>>>>>

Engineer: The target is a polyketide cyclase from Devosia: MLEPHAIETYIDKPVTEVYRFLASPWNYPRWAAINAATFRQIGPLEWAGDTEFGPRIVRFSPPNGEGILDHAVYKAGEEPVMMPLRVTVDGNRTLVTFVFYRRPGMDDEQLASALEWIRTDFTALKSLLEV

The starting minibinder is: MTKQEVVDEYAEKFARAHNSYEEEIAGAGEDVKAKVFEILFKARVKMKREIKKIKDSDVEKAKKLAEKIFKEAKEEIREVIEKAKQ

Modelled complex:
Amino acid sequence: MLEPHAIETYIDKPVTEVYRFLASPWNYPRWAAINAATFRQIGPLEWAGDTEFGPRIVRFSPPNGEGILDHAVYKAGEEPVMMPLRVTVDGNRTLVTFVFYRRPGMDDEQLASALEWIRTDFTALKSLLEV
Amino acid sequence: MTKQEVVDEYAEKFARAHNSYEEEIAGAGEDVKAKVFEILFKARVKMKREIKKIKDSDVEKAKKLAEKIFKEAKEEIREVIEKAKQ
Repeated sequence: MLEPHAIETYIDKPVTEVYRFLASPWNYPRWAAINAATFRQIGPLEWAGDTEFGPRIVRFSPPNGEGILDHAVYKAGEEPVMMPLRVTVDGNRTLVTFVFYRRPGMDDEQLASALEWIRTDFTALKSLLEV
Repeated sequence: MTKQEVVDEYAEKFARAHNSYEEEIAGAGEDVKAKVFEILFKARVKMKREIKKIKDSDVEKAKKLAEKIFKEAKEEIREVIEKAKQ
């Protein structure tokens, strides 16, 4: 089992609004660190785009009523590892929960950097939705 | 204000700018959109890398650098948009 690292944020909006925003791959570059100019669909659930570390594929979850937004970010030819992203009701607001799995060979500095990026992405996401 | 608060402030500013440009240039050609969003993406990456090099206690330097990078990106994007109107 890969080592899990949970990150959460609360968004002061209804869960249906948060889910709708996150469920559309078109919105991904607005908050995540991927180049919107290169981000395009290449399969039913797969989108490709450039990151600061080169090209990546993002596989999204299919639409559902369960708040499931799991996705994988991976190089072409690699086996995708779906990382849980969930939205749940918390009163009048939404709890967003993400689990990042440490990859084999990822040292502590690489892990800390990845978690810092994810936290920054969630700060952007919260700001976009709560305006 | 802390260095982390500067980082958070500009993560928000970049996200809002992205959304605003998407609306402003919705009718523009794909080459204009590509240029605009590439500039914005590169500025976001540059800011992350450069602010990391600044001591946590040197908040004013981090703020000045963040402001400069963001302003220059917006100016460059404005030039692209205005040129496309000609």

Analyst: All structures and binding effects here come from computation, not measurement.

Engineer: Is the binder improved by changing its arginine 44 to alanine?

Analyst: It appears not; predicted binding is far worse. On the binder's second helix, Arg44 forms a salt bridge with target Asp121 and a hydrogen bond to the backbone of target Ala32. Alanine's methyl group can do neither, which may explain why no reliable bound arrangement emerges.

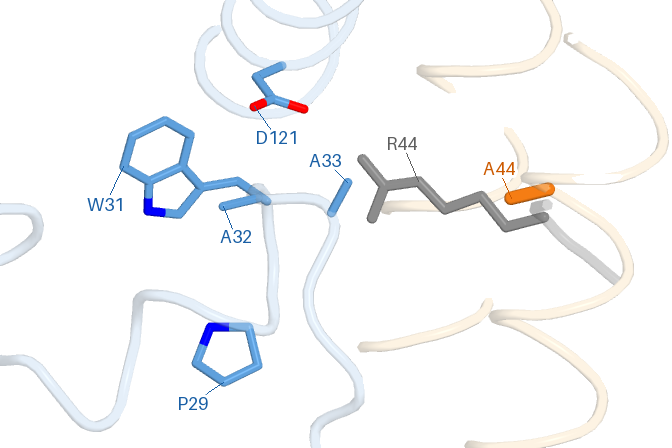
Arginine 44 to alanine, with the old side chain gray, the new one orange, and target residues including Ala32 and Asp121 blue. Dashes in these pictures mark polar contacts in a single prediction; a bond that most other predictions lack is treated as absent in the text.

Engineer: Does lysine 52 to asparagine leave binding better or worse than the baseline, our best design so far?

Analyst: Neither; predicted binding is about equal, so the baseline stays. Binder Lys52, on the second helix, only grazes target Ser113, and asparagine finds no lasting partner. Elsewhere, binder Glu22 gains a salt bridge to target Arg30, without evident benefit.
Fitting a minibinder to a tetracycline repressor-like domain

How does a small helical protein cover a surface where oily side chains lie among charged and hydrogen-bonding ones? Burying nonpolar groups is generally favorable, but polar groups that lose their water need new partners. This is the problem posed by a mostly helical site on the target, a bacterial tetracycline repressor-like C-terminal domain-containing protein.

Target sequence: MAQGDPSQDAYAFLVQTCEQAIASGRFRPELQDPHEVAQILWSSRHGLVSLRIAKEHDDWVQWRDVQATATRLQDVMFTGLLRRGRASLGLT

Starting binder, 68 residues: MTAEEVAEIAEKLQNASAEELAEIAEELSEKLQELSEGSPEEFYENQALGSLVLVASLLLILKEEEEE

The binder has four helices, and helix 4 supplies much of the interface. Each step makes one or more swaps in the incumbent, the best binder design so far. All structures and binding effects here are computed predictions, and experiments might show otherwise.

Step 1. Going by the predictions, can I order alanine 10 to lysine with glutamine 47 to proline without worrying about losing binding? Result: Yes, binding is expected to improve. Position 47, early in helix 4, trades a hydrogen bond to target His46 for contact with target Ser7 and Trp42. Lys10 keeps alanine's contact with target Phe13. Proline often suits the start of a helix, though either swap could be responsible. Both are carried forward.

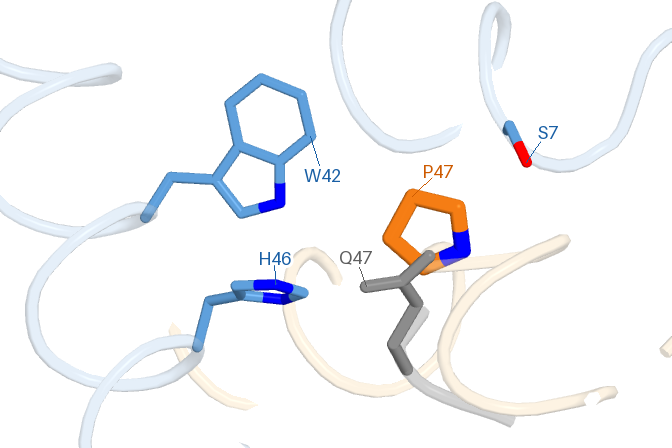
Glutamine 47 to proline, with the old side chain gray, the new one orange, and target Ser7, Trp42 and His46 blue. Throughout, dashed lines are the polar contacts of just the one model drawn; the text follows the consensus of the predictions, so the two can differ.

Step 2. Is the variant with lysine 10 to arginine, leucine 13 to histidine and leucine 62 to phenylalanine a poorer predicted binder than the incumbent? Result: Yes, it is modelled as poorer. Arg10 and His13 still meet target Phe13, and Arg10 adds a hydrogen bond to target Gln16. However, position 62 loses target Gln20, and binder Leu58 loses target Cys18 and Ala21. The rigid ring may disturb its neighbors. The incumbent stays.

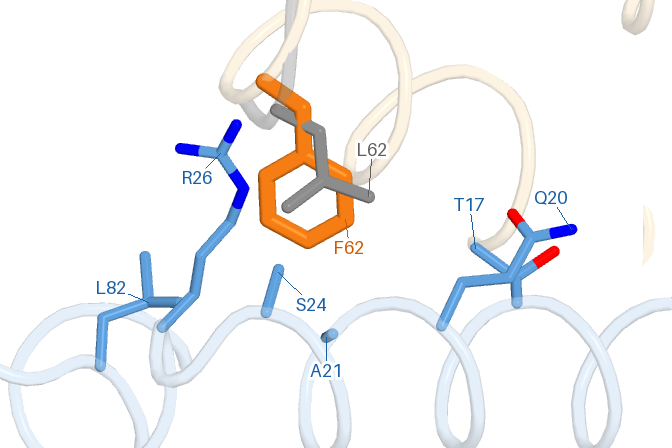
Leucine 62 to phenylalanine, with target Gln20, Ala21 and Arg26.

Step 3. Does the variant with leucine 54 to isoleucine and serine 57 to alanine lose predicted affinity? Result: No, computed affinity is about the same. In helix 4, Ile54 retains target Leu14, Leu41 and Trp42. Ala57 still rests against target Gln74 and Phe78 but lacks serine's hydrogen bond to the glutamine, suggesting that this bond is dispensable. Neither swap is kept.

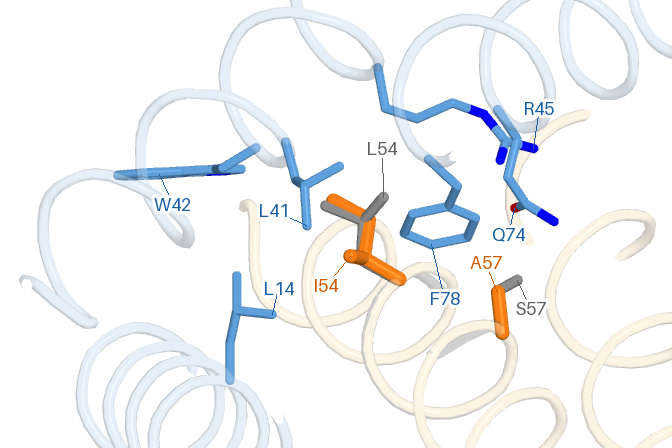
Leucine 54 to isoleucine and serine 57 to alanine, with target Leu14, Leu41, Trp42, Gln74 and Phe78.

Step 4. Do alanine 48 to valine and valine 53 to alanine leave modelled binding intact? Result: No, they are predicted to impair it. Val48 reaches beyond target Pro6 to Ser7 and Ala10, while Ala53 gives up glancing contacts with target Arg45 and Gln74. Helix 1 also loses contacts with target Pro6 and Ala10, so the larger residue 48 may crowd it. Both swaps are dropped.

<<<<<

• _Required work_: Pick each line holding the word "from" out of the listing.

• _Solution to this task_:
Engineer: The target is a polyketide cyclase from Devosia: MLEPHAIETYIDKPVTEVYRFLASPWNYPRWAAINAATFRQIGPLEWAGDTEFGPRIVRFSPPNGEGILDHAVYKAGEEPVMMPLRVTVDGNRTLVTFVFYRRPGMDDEQLASALEWIRTDFTALKSLLEV
Analyst: All structures and binding effects here come from computation, not measurement.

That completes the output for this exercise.